Nazer, B., Ray, K. K., Sloan, S., Scirica, B., Morrow, D. A., Cannon, C. P., Braunwald, E. Prognostic utility of neopterin and risk of heart failure hospitalization after an acute coronary syndrome European heart journal. 2011;32(11):1390-7.

Aims There is increasing evidence that immune mechanisms are involved in the pathogenesis of heart failure (HF). The relationship between neopterin and the risk of HF has yet to be investigated on a large scale. We assessed the relationship between neopterin, a novel marker of monocyte activation, and risk of hospitalization for HF. Methods and results Among the subjects of Pravastatin or Atorvastatin Evaluation and Infection Therapy-Thrombolysis in Myocardial Infarction 22 trial, 3946 had neopterin levels measured at study entry, on average 7 days after acute coronary syndrome (ACS). We assessed the relationship between neopterin and hospitalization for HF, and for death or HF over 2 years mean follow-up in a post hoc analysis using Cox regression models. Unadjusted hospitalization rates for HF increased across quartiles of neopterin, from 0.66 to 3.97 per 100 person-years. Per 1SD increment in log (neopterin), the adjusted risk of HF increased by 34% [hazard ratio (HR) 1.34, CI 1.10-1.64; P = 0.004]. Even after excluding individuals with a prior history of HF or recurrent ischaemic events, the relationship between neopterin and HF hospitalization remained significant.

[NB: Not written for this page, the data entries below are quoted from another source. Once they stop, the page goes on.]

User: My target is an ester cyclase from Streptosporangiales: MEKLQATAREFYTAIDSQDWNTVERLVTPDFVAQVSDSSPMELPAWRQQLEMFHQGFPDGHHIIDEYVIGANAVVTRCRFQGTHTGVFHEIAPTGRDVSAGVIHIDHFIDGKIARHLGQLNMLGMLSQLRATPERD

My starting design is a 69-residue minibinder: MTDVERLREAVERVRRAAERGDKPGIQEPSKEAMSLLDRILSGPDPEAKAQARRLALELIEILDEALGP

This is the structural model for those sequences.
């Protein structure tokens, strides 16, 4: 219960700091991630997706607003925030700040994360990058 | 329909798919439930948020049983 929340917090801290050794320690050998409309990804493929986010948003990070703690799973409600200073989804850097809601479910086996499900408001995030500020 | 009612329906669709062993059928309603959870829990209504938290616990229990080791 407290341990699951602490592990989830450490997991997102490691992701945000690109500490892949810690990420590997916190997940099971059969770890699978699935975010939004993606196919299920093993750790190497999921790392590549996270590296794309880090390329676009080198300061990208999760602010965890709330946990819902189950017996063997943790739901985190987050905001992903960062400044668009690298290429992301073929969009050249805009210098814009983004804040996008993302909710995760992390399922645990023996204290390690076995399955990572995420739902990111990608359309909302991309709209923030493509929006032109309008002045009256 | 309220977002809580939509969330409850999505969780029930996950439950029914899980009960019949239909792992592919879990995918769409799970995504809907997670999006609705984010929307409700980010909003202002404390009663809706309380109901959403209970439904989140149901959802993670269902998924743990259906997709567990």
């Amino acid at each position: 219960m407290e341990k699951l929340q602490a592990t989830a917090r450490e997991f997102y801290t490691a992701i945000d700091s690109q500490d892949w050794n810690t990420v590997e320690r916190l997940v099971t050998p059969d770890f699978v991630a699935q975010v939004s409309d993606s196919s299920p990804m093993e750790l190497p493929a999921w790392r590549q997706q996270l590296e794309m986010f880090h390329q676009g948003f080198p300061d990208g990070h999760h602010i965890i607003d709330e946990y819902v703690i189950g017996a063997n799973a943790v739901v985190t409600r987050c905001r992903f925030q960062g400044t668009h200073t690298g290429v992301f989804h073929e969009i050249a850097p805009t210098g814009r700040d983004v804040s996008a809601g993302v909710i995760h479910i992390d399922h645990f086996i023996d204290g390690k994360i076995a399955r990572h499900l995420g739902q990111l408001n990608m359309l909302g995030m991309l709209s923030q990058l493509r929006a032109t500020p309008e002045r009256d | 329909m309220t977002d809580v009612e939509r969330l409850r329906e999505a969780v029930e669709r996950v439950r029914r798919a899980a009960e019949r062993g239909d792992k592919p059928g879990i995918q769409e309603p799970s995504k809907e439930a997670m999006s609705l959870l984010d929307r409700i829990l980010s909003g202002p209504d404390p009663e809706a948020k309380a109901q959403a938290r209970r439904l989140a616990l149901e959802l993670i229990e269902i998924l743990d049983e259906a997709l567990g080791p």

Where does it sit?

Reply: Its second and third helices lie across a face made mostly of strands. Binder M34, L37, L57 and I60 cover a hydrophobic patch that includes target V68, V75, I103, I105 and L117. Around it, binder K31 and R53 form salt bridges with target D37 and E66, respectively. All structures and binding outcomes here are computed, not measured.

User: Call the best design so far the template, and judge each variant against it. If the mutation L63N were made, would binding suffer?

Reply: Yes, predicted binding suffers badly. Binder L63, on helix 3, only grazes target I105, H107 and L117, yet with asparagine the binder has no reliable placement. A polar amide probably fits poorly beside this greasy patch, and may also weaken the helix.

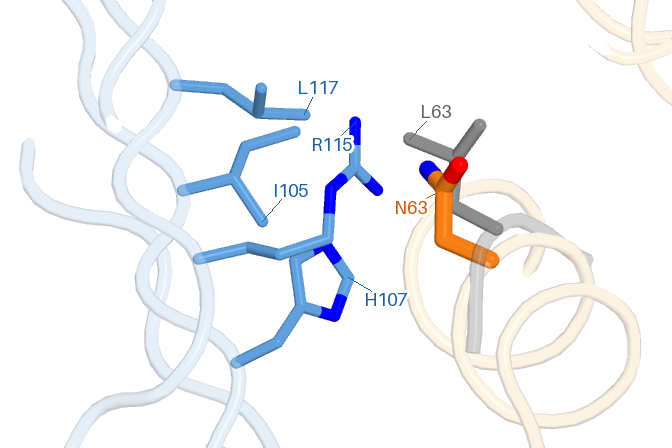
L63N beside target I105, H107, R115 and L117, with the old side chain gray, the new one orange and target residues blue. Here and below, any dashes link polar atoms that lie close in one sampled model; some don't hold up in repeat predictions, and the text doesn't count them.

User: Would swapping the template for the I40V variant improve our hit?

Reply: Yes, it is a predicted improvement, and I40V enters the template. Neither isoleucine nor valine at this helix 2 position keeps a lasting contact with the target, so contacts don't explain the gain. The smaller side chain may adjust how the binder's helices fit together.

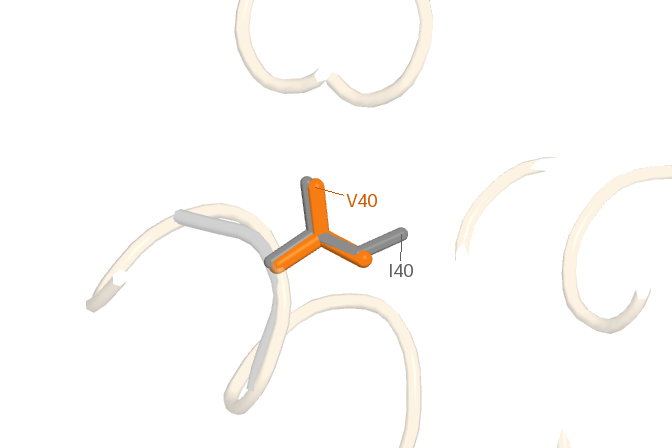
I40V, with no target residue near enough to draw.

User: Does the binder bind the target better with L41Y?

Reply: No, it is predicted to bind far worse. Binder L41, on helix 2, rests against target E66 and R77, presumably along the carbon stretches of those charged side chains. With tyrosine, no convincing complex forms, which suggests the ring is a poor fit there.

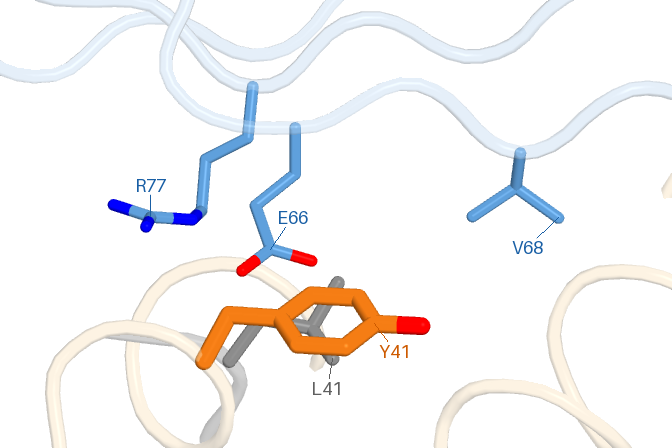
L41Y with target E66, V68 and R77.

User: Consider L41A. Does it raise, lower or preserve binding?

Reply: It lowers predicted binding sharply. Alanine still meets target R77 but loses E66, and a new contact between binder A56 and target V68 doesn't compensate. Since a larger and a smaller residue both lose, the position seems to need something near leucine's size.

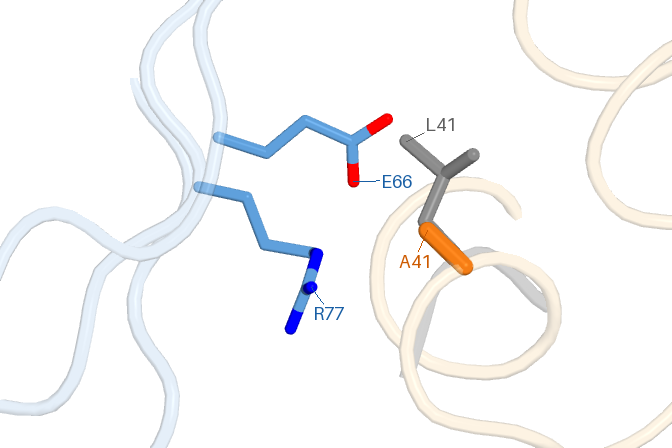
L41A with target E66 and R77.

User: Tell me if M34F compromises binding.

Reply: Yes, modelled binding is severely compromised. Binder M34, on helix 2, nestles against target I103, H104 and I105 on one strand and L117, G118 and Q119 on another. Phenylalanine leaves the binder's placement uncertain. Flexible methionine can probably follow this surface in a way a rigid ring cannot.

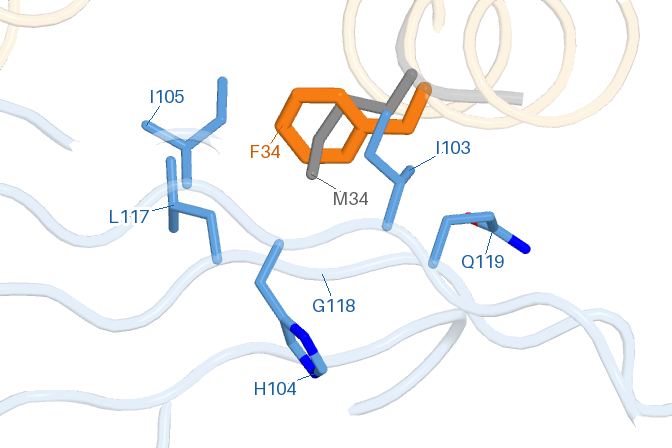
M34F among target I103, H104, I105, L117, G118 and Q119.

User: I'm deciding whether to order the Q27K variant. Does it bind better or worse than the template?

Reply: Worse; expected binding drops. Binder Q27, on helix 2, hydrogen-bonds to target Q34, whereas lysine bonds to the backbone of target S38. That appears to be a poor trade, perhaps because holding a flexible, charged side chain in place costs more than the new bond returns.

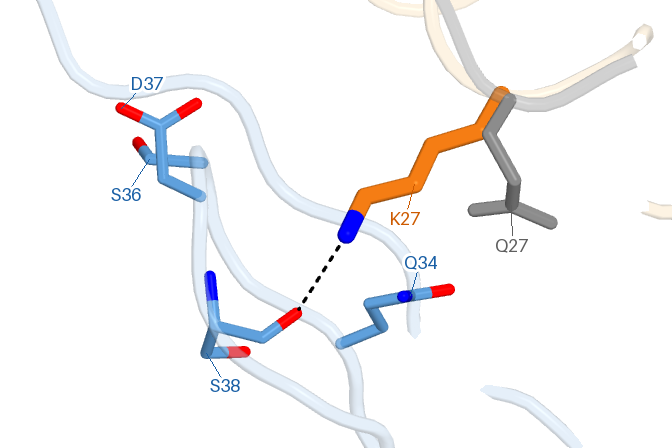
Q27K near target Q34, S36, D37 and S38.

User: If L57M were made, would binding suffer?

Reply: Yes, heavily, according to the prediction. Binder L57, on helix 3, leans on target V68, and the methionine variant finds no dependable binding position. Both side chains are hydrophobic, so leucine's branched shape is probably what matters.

When added to a multivariable Cox model of HF-risk containing traditional risk factors, C-reactive protein and brain natriuretic protein (BNP), the further addition of neopterin significantly improved the HF-risk prediction model by likelihood ratio test analysis (P = 0.005), C-statistic (increasing from 0.743 to 0.773; P = 0.027), integrated discrimination improvement (IDI) analysis (P = 0.001), but not net reclassification improvement (NRI) analysis (P = 0.406). Similar results were obtained for the endpoint of death or HF. Conclusion Neopterin levels are an independent predictor of HF hospitalization, and improve risk prediction over and above conventional biomarkers.